Nata mengangguk. "Kasih gue kesempatan, An."

"Kita putus dan kali ini gue serius."

Tubuh Nata menegang. "Putus?"

"Kita emang udah nggak cocok lagi, Nat. Kalau gue paksain buat ngelanjutin hubungan ini, semuanya nggak bakalan sama kaya dulu lagi."

"Tapi-

"Kita balik temenan kaya dulu lagi, itu jauh lebih baik."
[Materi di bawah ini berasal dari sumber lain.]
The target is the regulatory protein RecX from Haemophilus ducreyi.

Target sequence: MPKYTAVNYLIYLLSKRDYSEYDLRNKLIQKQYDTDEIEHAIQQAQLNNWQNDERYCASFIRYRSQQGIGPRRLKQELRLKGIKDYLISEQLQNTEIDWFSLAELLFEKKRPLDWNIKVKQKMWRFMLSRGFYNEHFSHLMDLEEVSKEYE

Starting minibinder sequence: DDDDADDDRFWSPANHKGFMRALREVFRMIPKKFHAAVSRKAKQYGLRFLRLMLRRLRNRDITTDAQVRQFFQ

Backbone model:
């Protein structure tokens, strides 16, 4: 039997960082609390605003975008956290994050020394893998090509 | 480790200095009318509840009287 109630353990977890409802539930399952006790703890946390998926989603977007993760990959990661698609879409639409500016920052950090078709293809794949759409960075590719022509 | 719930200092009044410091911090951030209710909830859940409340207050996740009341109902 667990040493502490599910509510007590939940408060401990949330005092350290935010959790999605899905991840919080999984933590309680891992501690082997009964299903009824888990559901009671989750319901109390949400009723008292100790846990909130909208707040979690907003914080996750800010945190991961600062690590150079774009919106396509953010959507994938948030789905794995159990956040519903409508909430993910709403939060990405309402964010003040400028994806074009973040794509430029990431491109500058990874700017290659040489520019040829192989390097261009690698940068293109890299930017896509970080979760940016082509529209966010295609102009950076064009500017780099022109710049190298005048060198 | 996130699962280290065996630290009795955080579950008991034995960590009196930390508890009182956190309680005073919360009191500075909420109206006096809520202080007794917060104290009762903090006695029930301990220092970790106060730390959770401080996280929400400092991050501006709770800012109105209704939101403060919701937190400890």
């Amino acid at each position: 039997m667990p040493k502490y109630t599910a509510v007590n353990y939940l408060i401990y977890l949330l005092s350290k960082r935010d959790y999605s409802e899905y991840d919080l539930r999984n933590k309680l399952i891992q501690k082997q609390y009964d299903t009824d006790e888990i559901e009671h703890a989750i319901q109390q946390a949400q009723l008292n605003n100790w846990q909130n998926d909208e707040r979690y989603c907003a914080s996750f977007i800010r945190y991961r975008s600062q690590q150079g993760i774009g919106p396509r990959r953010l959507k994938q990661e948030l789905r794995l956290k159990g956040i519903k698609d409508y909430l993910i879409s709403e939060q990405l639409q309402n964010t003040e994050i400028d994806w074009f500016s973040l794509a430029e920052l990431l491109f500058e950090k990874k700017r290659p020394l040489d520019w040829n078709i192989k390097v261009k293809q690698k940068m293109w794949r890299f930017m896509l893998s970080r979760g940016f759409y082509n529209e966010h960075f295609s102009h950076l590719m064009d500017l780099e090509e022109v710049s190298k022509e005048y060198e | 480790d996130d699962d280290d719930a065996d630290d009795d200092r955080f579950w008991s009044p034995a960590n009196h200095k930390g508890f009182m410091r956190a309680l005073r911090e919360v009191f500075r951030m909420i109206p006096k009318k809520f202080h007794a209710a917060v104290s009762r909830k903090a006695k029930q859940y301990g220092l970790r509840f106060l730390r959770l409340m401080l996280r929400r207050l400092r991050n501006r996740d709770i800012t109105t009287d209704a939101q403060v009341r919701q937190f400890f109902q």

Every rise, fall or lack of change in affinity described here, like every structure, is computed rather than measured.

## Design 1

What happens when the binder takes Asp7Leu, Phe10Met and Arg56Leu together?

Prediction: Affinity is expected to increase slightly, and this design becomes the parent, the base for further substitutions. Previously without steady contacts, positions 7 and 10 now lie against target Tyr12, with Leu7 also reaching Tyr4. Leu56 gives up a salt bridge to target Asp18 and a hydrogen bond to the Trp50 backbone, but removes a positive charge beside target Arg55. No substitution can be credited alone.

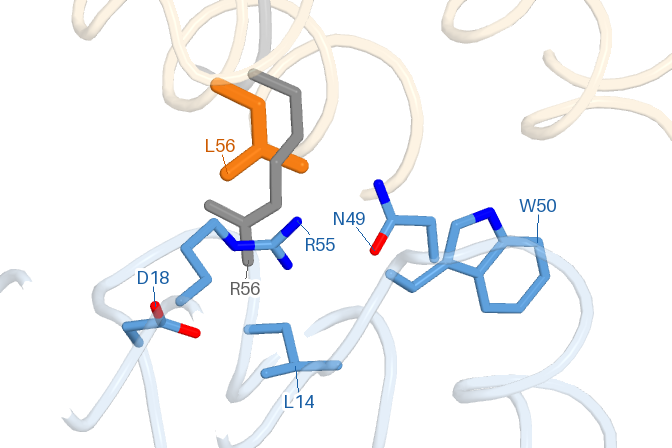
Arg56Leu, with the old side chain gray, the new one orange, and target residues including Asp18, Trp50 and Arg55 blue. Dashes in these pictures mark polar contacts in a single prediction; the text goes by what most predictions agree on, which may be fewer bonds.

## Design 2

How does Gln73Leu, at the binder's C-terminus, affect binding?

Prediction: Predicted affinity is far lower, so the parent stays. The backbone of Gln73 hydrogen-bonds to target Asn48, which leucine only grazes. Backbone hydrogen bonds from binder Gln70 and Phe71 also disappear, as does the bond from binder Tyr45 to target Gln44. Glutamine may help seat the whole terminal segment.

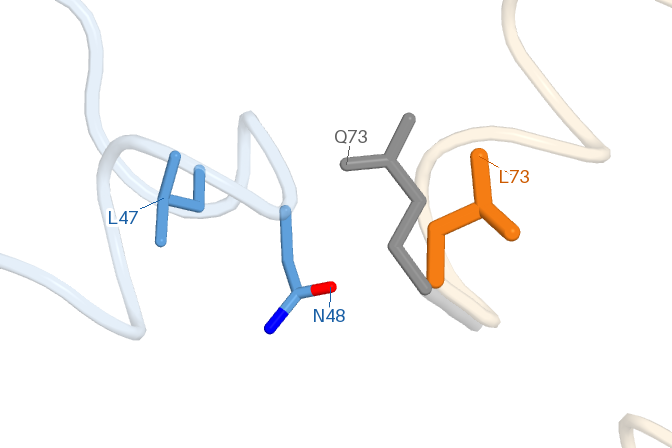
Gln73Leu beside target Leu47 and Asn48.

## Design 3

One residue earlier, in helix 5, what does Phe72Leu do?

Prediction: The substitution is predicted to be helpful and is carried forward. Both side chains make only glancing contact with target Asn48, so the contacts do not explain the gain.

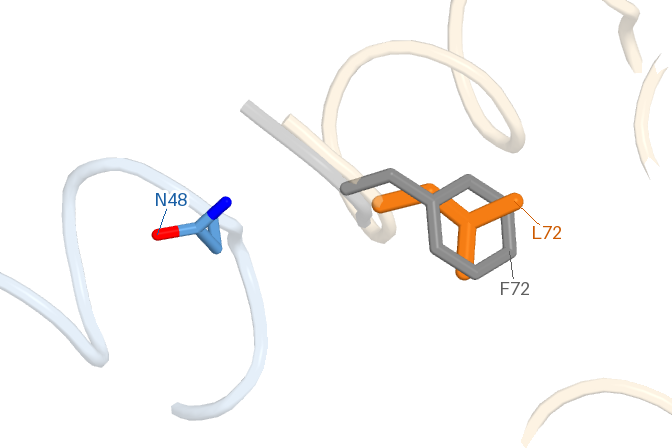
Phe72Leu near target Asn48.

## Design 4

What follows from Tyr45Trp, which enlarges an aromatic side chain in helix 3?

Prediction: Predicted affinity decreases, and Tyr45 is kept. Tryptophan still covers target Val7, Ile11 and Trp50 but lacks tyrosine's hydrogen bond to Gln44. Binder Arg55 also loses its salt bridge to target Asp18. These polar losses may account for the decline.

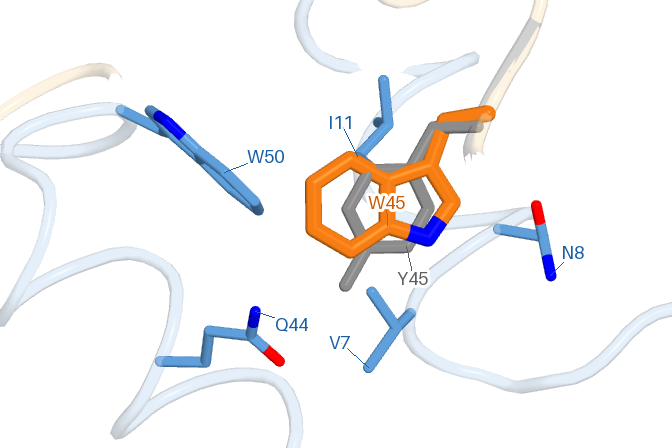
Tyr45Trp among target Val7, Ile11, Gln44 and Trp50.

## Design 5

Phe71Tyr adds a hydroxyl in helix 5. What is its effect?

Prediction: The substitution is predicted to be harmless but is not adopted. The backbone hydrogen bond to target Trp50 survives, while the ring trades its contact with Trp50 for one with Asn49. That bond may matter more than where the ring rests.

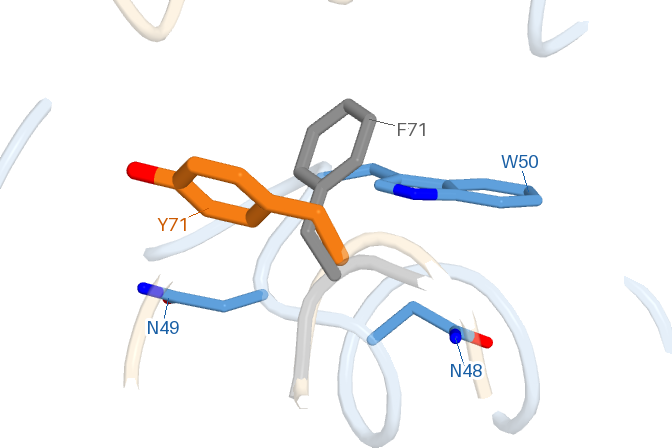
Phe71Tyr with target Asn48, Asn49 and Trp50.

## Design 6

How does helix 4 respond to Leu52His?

Nata memeluk Ana, perempuan yang sudah menemani hari-harinya selama setengah tahun.

"Lepas, Nat." Mohon Ana.

Nata menggelengkan kepalanya. "Anggap aja ini untuk yang terakhir kalinya."

-------

Nata kembali meneguk air mineral. Pikirannya benar-benar kalut. Nata duduk di kursi makan, berusaha mengontrol emosinya. Membayangkan betapa bodoh dirinya. Andaikan ia tidak melakukan hal itu, semuanya tidak akan terjadi.
Ia masih bisa bersama Ana, menjalani hubungan mereka seperti biasa.

Langkah Ara terhenti tepat di samping Nata. Menarik kursi makan dan duduk. Menatap ekspresi wajah Nata yang terlihat frustasi.

"Maaf, Nat."

Nata mengusap wajahnya, kembali meneguk air mineral kemudian menatap Ara, tetapi enggan untuk menjawab ucapan Ara.

"Hubungan lo gimana sama Ana?"

"Gue..." Nata menghentikan ucapannya, menatap langit-langit. Butuh waktu beberapa menit untuk menceritakan kejadian yang ia alami.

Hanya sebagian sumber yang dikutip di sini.